**YOUR TASK**
Could you copy out every line of the data where the word "prediction" occurs?

**INPUT RECORDS**
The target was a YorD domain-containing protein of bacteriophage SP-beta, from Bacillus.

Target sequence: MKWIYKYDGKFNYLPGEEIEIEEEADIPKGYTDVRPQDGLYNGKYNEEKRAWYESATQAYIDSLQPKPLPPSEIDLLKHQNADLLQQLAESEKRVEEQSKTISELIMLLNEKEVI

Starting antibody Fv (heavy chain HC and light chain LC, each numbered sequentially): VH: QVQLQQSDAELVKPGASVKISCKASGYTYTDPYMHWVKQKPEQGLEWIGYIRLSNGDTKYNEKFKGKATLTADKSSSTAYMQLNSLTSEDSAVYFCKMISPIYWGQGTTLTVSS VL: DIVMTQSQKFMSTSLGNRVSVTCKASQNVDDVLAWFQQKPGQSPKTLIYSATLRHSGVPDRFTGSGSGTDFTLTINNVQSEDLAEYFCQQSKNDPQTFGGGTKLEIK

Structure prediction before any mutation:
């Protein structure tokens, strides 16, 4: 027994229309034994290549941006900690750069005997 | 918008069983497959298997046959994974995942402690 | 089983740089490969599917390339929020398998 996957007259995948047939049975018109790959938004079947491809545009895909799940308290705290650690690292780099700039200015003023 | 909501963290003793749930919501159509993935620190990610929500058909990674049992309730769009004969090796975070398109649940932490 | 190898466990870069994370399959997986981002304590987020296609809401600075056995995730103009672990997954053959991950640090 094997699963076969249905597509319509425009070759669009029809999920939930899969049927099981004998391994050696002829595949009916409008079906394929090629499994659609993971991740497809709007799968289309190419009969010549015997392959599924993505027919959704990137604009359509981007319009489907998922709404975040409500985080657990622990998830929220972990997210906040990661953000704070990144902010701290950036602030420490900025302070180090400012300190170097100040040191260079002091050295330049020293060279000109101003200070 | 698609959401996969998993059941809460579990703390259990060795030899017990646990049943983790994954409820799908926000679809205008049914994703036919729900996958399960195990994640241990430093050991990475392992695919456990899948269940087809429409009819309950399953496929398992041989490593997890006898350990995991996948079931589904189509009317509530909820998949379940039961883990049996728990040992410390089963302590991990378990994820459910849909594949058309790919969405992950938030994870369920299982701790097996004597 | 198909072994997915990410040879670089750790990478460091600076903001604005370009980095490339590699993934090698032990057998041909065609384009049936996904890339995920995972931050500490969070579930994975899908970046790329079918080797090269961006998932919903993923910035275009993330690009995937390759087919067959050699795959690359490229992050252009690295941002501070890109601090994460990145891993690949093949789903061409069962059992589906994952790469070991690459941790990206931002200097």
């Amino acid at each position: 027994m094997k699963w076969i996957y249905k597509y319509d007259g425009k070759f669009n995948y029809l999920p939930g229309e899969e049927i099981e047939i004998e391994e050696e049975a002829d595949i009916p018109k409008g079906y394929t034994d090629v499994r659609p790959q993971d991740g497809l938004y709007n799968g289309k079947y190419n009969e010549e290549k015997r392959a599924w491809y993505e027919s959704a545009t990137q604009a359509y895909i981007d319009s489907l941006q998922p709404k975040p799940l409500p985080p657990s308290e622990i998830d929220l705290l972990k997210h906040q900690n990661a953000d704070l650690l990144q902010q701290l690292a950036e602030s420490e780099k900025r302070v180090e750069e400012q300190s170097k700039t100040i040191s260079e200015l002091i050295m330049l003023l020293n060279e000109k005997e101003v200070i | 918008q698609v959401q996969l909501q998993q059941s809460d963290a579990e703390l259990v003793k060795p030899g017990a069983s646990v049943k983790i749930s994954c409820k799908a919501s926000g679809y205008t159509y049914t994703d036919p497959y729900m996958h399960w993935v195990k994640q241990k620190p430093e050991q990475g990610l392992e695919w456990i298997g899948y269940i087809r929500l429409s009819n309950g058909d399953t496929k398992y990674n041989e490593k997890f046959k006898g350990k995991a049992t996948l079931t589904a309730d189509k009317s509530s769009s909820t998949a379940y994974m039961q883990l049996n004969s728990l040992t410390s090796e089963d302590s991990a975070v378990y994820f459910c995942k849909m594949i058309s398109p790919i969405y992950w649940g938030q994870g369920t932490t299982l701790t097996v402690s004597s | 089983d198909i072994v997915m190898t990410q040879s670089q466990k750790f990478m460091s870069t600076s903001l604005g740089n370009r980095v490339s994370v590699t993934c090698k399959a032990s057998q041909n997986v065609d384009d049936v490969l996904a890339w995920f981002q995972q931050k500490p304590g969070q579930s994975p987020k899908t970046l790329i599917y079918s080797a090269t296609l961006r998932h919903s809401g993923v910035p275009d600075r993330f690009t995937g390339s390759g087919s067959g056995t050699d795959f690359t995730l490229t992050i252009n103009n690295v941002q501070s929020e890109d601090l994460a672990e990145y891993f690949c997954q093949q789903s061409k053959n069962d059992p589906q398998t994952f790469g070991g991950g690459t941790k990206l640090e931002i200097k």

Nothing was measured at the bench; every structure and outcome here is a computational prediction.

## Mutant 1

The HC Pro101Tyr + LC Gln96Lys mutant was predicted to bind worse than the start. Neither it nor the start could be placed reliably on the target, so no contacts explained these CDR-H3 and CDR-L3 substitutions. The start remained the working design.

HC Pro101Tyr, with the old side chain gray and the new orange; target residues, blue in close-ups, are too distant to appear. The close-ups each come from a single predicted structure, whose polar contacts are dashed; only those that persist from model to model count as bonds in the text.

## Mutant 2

**WRITTEN RESPONSE**
Structure prediction before any mutation:
Nothing was measured at the bench; every structure and outcome here is a computational prediction.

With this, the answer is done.